As an important part of systemic biology, metabolomics can identify changes in metabolites in different states by analyzing broad spectrum metabolites in organisms and clarifying the relationship between differential metabolites and their corresponding physiological and pathological conditions [40]. In this study, a detailed description of the metabolites of uropygial glands was provided through metabonomic analysis. A total of 12973 and 18041 molecules were found in the positive and negative ion modes, respectively, and 442 metabolites were finally annotated. Among them, lipids accounted for 12.245% of the total annotated metabolites, supporting previous findings that there are lipogenesis processes in chicken uropygial glands [41].

The differential metabolite analysis and metabolic pathway enrichment showed that the uropygial glands’ amino acids, lipids, carbohydrates, and energy metabolism were inhibited under cage rearing conditions.

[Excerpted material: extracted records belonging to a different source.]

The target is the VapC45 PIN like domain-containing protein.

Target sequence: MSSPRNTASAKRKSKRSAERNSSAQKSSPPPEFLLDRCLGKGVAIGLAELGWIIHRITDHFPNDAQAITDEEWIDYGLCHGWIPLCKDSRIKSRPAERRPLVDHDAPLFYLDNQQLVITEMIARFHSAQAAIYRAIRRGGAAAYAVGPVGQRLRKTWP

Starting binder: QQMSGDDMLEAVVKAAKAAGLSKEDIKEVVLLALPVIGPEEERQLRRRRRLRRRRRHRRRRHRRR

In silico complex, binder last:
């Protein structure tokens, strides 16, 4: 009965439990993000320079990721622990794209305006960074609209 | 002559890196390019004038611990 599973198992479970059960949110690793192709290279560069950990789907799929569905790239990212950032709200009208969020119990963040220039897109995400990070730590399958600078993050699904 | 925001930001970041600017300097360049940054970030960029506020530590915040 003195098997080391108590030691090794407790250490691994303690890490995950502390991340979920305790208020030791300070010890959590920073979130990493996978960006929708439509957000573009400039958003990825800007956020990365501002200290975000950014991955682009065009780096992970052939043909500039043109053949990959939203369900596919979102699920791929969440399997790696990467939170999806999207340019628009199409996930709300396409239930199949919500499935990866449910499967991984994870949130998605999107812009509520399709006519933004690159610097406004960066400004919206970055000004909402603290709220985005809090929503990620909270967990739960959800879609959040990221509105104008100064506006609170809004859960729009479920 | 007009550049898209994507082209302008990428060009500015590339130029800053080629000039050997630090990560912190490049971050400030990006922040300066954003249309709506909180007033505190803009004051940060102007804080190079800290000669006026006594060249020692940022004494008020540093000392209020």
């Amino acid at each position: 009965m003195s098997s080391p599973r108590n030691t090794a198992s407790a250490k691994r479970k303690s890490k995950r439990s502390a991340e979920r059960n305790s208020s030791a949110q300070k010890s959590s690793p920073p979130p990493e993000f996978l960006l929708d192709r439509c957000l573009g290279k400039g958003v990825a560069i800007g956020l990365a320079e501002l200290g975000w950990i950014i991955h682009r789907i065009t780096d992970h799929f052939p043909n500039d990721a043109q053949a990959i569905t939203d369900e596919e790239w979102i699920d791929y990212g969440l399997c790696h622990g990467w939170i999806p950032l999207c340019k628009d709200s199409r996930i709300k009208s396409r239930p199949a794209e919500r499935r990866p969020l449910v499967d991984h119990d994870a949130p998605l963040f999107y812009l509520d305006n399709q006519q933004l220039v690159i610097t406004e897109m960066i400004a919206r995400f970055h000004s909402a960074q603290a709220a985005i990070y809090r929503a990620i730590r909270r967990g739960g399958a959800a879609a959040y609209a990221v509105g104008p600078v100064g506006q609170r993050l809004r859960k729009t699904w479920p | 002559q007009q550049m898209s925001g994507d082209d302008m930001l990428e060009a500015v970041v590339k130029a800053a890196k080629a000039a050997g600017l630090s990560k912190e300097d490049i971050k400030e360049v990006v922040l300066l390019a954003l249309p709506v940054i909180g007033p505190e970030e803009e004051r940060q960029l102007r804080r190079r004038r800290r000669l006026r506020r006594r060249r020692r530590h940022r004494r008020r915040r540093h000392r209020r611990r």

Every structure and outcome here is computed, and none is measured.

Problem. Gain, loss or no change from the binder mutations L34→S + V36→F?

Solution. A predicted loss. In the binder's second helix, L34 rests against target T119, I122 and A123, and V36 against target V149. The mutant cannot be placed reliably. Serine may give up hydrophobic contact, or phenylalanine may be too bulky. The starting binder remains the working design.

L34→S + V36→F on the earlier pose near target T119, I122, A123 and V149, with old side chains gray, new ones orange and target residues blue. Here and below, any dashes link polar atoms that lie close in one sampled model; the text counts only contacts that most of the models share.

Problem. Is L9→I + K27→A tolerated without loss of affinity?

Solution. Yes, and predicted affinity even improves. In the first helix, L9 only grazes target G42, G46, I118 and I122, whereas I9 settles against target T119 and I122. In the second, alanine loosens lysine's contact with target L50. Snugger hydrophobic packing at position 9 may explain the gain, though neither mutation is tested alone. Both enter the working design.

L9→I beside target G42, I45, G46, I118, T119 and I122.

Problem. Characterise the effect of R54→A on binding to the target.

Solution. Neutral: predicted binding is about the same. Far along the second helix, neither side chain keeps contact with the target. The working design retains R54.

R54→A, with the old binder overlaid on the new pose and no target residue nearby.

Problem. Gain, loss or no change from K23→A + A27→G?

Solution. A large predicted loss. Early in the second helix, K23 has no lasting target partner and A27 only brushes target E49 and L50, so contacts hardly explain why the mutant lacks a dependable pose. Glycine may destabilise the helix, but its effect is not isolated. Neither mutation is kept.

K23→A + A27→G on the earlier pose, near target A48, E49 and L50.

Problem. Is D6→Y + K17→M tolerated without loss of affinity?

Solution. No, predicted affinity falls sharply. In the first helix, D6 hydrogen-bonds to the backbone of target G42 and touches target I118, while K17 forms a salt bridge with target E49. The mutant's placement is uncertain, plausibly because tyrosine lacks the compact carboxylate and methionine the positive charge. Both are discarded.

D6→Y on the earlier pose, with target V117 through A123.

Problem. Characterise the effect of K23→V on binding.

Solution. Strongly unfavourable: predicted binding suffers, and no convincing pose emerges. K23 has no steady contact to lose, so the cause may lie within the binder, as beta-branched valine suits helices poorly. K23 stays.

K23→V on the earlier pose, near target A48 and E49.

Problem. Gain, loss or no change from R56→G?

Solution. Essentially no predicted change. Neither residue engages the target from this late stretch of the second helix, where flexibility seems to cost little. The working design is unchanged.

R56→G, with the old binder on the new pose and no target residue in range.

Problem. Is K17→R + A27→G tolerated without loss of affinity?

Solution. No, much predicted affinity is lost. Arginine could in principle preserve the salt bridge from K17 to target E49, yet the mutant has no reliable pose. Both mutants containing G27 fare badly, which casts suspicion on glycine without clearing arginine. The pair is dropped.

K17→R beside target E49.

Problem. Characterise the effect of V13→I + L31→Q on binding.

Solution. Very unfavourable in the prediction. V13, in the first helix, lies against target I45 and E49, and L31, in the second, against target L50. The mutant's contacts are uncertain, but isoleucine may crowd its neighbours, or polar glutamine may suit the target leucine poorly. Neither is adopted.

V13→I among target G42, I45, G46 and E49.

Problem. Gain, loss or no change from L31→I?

Amino acids are the precursors of various proteins synthesized by animals. Thus, they play an essential role in forming body structures, various metabolic processes, and stress resistance. In particular, sulfur-containing amino acids play a crucial role in plumage growth [42,43,44]. Our results showed that 10 amino acid metabolites were upregulated in the floor-reared ducks, which indicated that amino acid metabolism might be responsible for plumage appearance changes during the transition of the rearing system.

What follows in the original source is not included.